---------- GIVEN ENTRIES

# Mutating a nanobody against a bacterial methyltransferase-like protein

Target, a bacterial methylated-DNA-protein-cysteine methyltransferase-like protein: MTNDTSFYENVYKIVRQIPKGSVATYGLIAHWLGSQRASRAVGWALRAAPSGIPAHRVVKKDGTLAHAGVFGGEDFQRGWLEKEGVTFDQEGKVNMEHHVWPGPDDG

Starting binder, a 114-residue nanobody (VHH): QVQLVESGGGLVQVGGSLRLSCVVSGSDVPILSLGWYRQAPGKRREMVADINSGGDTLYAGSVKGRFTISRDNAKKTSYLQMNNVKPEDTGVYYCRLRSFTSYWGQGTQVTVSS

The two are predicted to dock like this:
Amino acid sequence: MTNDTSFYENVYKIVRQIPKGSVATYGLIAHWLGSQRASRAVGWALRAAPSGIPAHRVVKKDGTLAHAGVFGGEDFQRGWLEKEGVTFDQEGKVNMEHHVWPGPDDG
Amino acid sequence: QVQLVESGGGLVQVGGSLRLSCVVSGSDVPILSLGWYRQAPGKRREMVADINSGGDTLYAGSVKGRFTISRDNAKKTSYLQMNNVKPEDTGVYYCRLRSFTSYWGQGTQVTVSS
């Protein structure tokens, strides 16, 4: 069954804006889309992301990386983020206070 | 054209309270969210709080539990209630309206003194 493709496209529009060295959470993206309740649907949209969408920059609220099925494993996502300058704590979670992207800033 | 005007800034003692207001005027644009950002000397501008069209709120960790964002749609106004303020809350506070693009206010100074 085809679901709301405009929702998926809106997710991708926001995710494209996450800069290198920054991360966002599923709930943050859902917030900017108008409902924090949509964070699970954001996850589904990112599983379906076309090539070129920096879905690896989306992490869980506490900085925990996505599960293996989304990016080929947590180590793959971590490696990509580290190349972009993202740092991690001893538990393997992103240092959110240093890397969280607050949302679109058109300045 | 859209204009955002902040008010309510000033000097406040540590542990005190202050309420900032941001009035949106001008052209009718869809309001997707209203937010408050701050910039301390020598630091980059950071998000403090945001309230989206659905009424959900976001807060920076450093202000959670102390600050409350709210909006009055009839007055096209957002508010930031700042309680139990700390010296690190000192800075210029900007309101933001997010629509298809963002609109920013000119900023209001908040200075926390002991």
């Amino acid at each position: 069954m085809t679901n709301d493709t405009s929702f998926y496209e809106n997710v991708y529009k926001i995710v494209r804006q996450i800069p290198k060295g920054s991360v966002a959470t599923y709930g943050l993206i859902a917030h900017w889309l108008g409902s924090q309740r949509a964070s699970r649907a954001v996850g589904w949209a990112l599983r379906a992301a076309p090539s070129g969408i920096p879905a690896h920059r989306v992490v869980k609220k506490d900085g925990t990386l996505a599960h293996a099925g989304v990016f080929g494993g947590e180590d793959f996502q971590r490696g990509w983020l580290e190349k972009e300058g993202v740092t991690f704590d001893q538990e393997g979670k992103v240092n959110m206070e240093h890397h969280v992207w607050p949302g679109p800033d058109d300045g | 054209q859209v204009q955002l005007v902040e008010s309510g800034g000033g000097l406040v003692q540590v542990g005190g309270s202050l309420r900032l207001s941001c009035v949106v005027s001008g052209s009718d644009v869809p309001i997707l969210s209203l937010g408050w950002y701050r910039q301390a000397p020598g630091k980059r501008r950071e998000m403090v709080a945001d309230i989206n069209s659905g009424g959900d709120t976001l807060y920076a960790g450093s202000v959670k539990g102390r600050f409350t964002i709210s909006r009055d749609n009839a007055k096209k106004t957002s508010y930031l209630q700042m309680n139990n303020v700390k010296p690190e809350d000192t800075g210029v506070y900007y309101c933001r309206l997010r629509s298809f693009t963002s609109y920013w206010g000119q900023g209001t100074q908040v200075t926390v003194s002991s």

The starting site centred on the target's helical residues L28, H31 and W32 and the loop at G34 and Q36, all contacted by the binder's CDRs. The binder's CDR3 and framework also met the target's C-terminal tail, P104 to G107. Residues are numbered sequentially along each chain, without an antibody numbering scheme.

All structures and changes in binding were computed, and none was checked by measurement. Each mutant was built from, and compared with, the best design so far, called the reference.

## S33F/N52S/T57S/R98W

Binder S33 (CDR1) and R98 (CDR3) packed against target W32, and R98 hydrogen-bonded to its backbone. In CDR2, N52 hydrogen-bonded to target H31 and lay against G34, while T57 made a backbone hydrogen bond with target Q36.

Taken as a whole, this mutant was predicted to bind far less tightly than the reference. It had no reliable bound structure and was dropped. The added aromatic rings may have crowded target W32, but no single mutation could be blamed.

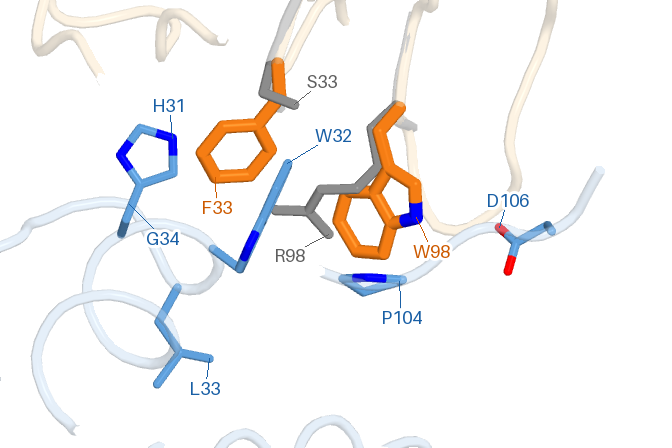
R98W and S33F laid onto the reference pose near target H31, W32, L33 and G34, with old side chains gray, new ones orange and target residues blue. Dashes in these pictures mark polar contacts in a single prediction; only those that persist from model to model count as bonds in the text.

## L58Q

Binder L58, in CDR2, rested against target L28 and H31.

--------------------

• **WHAT NEEDS TO BE DONE**: Only lines of the material that contain the word "single" belong in the answer; copy each one.

• **RESULT OF THIS TASK**:
Taken as a whole, this mutant was predicted to bind far less tightly than the reference. It had no reliable bound structure and was dropped. The added aromatic rings may have crowded target W32, but no single mutation could be blamed.
R98W and S33F laid onto the reference pose near target H31, W32, L33 and G34, with old side chains gray, new ones orange and target residues blue. Dashes in these pictures mark polar contacts in a single prediction; only those that persist from model to model count as bonds in the text.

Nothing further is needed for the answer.